At Denison, Robic garnered Division III All-America accolades as a senior and was a two-time all-conference performer. He was one of 10 former players to be named to the 10th Anniversary All-Decade Team in the league in 1994. In the fall of 2006, he was inducted into the Denison Athletic Hall of Fame. Robic was inducted into the North Hills High School Hall of Fame in 2004.

==Coaching career==
Robic served as a graduate assistant on Larry Brown's staff at the University of Kansas for two years (1986–87, 1987–88). While in Lawrence, he was a member of the coaching staff that led the Jayhawks to a 52-22 two-year mark and consecutive NCAA Tournaments. The 1986-87 squad advanced to the NCAA Sweet 16, and the 1987-88 team, dubbed "Danny Manning and The Miracles", won the NCAA championship behind the spectacular performance of the Jayhawk All-American.

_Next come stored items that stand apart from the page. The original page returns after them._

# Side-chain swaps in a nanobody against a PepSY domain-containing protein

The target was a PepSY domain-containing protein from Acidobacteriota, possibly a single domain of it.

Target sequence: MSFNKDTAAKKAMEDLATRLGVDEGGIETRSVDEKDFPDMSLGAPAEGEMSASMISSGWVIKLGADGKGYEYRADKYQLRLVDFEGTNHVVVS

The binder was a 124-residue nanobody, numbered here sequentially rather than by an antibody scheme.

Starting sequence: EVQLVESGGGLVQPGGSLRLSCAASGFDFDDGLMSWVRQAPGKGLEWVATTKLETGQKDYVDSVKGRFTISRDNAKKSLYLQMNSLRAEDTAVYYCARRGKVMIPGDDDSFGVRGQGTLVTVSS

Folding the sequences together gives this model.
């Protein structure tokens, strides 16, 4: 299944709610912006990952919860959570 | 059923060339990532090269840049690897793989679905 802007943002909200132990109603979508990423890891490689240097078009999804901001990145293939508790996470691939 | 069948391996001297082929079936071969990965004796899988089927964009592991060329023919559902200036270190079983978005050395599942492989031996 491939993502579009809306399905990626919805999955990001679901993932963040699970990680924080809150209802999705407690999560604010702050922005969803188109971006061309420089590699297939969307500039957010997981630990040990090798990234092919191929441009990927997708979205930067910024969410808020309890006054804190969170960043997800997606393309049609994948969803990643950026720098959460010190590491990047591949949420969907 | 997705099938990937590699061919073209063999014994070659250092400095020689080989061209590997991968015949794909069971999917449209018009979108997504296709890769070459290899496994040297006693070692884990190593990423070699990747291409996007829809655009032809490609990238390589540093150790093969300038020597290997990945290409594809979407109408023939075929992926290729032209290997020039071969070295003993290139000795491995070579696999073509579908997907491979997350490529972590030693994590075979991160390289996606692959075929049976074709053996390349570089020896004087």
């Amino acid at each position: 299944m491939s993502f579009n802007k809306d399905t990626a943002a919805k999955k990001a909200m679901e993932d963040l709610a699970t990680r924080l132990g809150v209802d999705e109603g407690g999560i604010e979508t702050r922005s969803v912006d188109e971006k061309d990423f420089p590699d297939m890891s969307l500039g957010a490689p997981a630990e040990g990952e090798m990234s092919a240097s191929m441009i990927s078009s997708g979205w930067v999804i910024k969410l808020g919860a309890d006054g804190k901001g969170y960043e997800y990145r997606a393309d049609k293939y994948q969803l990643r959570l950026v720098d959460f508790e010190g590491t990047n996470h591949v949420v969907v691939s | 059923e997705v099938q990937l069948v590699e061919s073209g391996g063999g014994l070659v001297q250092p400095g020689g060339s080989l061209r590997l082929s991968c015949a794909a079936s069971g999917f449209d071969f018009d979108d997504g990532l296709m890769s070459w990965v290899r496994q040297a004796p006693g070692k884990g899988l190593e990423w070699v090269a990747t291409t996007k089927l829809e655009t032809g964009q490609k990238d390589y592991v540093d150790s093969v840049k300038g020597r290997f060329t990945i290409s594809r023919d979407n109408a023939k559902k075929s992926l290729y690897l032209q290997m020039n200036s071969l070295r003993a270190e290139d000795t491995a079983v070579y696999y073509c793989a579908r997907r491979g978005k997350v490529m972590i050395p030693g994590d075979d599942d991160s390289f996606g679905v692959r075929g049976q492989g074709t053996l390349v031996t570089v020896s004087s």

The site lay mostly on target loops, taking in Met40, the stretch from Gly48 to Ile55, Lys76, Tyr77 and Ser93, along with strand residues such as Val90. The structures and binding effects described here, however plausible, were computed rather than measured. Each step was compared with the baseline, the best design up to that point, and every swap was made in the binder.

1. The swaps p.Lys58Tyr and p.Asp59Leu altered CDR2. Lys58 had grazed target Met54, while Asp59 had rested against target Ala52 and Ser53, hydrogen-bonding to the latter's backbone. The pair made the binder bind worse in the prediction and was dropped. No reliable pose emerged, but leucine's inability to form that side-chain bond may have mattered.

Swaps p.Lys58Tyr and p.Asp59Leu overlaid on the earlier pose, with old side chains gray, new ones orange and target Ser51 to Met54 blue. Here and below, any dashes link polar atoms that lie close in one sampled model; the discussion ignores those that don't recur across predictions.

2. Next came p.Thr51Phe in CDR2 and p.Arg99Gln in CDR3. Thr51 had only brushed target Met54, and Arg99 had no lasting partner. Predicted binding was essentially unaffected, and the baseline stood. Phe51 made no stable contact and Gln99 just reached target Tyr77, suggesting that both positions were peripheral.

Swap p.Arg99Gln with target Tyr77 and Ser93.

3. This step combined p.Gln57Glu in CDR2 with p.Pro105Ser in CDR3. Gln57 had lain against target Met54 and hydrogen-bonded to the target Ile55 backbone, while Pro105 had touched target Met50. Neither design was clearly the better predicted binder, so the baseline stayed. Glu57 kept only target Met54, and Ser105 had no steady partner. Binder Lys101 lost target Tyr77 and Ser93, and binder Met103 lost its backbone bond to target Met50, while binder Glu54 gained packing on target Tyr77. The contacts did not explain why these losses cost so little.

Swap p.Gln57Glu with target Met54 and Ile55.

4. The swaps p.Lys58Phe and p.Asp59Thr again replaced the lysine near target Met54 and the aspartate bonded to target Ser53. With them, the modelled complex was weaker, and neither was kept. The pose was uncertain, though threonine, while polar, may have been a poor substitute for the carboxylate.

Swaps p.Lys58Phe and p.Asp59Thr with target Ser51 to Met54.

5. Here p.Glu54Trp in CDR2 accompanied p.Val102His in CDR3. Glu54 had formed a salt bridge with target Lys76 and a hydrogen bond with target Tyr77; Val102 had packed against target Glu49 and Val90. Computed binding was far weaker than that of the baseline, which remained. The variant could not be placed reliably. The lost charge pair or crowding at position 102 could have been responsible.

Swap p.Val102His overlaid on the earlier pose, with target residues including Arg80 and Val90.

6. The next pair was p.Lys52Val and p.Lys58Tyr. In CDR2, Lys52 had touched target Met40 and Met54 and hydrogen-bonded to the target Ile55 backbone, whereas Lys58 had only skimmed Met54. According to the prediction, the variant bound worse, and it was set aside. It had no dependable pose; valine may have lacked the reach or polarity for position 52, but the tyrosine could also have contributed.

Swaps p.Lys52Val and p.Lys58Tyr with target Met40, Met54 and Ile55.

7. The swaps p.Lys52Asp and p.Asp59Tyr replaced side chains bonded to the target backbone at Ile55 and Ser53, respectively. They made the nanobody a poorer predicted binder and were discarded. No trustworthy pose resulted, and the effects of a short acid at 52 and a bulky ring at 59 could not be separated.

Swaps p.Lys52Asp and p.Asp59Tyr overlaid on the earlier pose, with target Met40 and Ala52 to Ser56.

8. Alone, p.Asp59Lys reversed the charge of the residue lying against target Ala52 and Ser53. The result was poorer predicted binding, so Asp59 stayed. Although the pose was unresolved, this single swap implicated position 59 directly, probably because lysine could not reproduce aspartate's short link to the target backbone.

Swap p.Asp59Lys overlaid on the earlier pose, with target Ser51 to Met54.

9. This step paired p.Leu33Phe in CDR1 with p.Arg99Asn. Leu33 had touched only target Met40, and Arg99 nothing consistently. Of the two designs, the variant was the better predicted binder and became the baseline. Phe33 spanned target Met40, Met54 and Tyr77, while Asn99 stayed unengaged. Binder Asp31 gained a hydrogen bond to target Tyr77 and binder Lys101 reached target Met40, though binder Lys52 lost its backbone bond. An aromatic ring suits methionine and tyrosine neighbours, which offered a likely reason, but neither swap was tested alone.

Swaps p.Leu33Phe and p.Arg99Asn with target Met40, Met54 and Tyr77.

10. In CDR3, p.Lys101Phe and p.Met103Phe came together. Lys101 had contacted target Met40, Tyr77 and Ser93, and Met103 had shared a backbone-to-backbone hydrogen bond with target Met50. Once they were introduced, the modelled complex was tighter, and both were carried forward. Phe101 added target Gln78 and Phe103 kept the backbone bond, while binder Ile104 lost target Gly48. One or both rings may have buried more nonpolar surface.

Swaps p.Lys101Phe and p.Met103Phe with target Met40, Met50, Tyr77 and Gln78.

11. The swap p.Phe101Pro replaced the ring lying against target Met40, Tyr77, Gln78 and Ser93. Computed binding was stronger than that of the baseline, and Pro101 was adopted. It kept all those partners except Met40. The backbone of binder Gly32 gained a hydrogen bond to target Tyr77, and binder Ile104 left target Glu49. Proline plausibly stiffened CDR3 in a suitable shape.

Robic served as an assistant for 11 years at Massachusetts for both John Calipari and Bruiser Flint. After a 10-18 mark his first season on staff, Robic helped lead the Minutemen to nine consecutive winning campaigns. From 1990 to 1996, the Minutemen averaged 26 wins per year and had six-straight 20-win seasons, including two 30-victory campaigns. Mass made the NCAA Tournament Sweet 16 in 1992, Elite Eight in 1995 and Final Four in 1996. It was Mass' first appearance on college basketball's largest stage. After Calipari moved on to the NBA, Robic remained at Mass and was elevated to the associate head coach post under Flint from 1997 to 1999. During his tenure at Mass, the Minutemen posted a 247-111 overall record (.690 winning percentage) and earned nine postseason tournament bids (seven NCAA, two NIT).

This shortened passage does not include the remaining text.